Chylismia heterochroma
- Conservation status: Vulnerable (NatureServe)

Scientific classification
- Kingdom: Plantae
- Clade: Tracheophytes
- Clade: Angiosperms
- Clade: Eudicots
- Clade: Rosids
- Order: Myrtales
- Family: Onagraceae
- Genus: Chylismia
- Species: C. heterochroma
- Binomial name: Chylismia heterochroma (S.Watson) Small
- Synonyms: Camissonia heterochroma (S.Watson) P.H.Raven; Oenothera heterochroma S.Watson;

= Chylismia heterochroma =

- Genus: Chylismia
- Species: heterochroma
- Authority: (S.Watson) Small
- Conservation status: G3
- Synonyms: Camissonia heterochroma (S.Watson) P.H.Raven, Oenothera heterochroma S.Watson

Species of flowering plant

Chylismia heterochroma is a species of evening primrose known by the common name Shockley's evening primrose.
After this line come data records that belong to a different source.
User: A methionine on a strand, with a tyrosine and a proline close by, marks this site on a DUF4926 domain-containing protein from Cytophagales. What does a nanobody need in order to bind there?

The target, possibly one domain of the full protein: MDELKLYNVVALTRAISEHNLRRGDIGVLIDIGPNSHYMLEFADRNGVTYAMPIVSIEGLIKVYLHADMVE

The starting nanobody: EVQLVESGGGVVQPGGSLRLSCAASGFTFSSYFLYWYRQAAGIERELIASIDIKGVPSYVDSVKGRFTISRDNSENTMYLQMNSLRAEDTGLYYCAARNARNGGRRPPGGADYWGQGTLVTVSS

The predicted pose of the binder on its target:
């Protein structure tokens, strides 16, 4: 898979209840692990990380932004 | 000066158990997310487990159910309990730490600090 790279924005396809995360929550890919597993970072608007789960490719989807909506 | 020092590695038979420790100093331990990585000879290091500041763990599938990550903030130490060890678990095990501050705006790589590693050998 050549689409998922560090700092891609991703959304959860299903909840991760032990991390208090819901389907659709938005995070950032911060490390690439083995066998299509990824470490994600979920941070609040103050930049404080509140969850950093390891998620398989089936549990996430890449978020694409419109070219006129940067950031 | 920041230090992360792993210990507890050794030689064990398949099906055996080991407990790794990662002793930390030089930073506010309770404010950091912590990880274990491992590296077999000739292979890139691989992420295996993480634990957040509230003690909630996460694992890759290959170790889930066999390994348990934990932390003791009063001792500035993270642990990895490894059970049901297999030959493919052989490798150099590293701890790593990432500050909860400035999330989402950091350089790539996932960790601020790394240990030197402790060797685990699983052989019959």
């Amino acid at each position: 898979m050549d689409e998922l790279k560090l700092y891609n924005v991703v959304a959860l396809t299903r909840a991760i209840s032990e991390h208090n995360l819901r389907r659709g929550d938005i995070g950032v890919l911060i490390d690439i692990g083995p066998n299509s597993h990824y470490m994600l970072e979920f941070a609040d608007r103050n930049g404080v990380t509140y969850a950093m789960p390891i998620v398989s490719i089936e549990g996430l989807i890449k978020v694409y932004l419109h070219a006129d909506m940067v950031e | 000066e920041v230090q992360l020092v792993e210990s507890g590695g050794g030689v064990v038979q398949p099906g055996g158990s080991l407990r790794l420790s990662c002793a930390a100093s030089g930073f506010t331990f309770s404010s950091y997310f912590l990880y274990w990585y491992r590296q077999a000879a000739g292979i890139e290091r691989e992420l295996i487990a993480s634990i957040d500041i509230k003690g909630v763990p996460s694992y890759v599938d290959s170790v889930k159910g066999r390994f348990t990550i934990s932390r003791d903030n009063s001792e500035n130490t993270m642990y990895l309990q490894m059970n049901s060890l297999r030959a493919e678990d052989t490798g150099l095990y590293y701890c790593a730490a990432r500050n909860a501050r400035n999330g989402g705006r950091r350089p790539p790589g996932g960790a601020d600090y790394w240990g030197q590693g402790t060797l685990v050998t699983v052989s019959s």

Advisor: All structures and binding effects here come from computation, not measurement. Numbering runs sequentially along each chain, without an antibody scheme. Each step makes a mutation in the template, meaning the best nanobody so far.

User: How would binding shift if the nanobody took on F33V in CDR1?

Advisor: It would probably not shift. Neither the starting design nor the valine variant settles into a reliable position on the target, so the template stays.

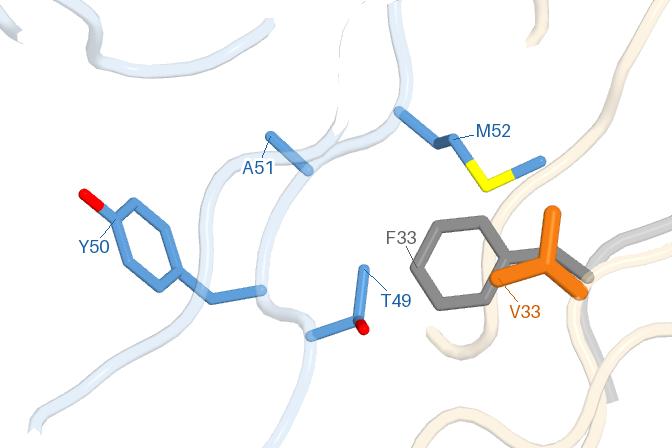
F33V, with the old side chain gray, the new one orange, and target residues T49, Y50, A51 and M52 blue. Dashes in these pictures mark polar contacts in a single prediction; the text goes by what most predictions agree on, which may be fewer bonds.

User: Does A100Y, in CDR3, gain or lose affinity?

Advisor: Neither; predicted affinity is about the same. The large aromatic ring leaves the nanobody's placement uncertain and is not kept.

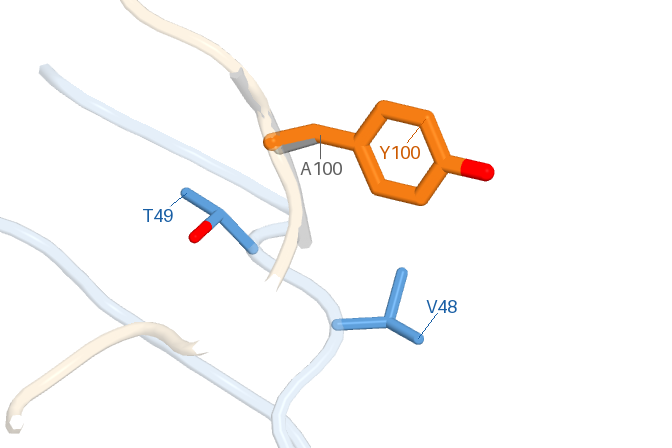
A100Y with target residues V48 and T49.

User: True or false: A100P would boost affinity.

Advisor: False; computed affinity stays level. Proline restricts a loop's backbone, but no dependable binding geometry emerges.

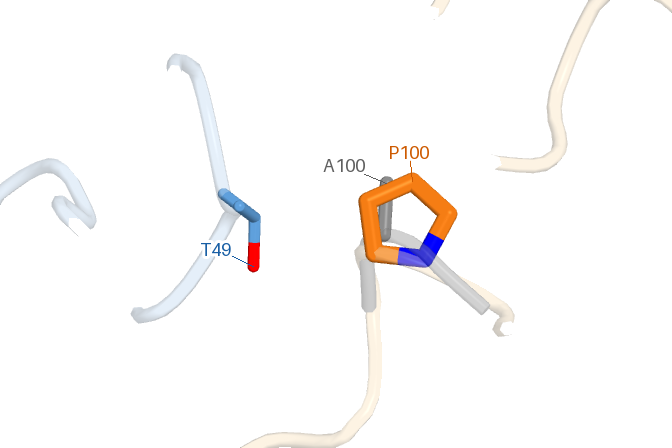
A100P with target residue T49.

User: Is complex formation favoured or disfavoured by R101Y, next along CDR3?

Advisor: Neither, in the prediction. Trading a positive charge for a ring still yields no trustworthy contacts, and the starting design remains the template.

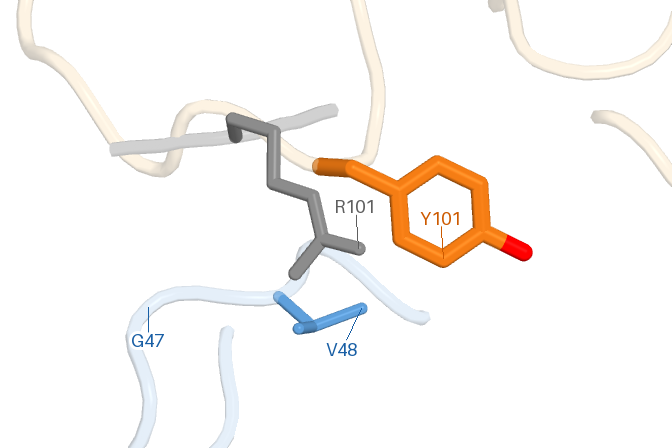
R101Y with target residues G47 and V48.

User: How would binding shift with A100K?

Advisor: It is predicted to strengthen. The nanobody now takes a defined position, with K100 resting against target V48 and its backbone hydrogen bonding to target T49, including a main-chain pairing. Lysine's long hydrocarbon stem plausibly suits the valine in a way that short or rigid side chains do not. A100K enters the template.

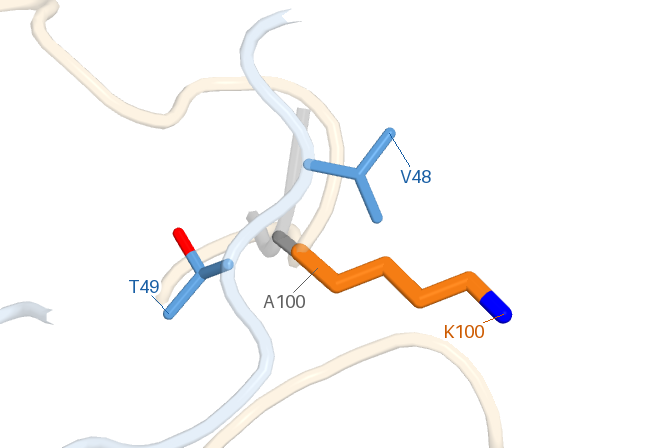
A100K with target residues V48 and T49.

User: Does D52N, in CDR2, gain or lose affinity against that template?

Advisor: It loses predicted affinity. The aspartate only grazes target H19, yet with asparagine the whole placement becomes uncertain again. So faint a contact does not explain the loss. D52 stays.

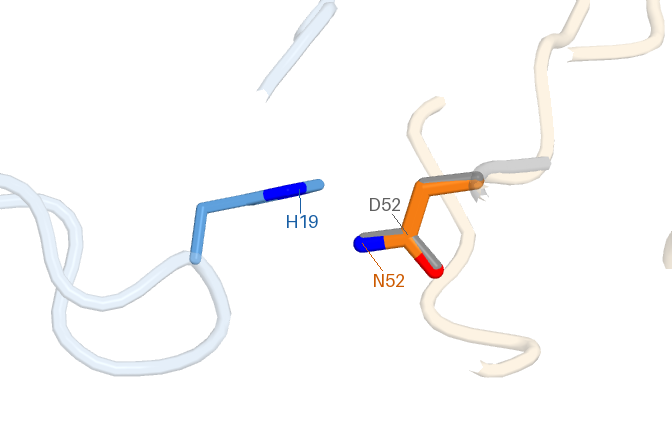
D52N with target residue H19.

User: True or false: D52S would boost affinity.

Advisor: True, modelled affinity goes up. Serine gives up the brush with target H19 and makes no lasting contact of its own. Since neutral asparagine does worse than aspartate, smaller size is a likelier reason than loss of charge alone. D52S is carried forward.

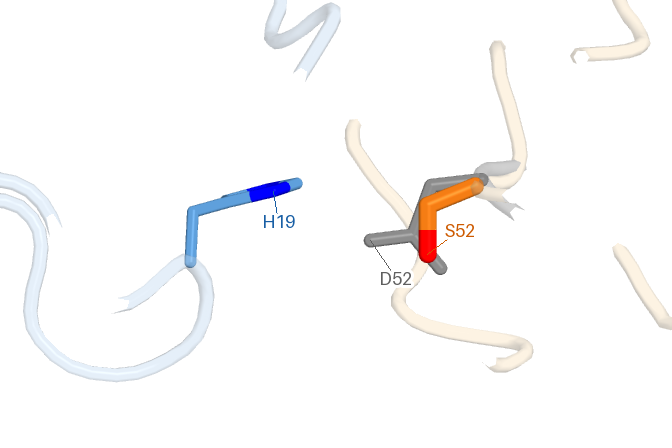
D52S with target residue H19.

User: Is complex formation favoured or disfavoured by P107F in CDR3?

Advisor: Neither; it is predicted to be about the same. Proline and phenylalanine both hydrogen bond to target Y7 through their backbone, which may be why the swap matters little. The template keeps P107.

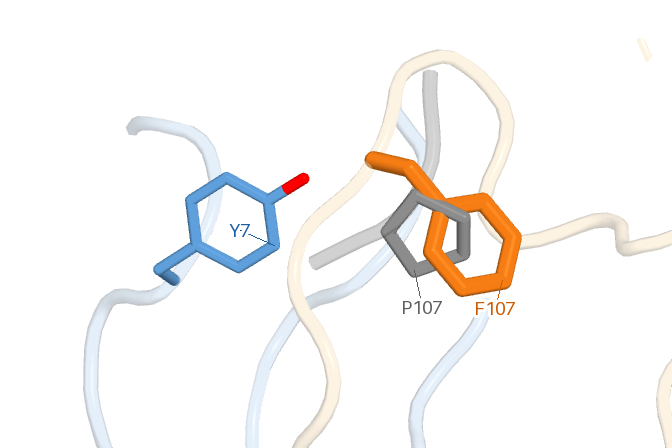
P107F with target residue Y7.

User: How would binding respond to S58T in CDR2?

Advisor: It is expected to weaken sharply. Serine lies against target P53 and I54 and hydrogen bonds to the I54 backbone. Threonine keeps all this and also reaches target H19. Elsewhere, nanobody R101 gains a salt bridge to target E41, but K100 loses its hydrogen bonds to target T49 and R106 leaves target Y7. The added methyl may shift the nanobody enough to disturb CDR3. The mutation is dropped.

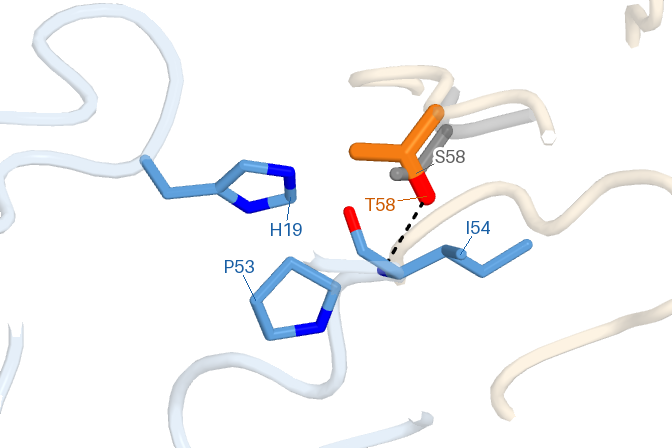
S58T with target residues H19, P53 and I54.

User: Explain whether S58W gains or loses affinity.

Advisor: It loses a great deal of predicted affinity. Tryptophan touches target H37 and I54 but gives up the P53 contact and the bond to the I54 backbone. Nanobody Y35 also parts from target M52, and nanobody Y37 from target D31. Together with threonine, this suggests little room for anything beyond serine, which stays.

It is native to the desert slopes and woodland of eastern California and Nevada. It is a hairy, glandular annual herb growing a spindly stem up to a meter tall. There is a thick basal rosette of leaves which are mostly oval in shape and several centimeters in length, and generally no leaves higher up the stem. The inflorescence produces several small flowers with four oval petals just a few millimeters long and lavender in color with yellow-tinted bases. The fruit is a club-shaped capsule roughly a centimeter long.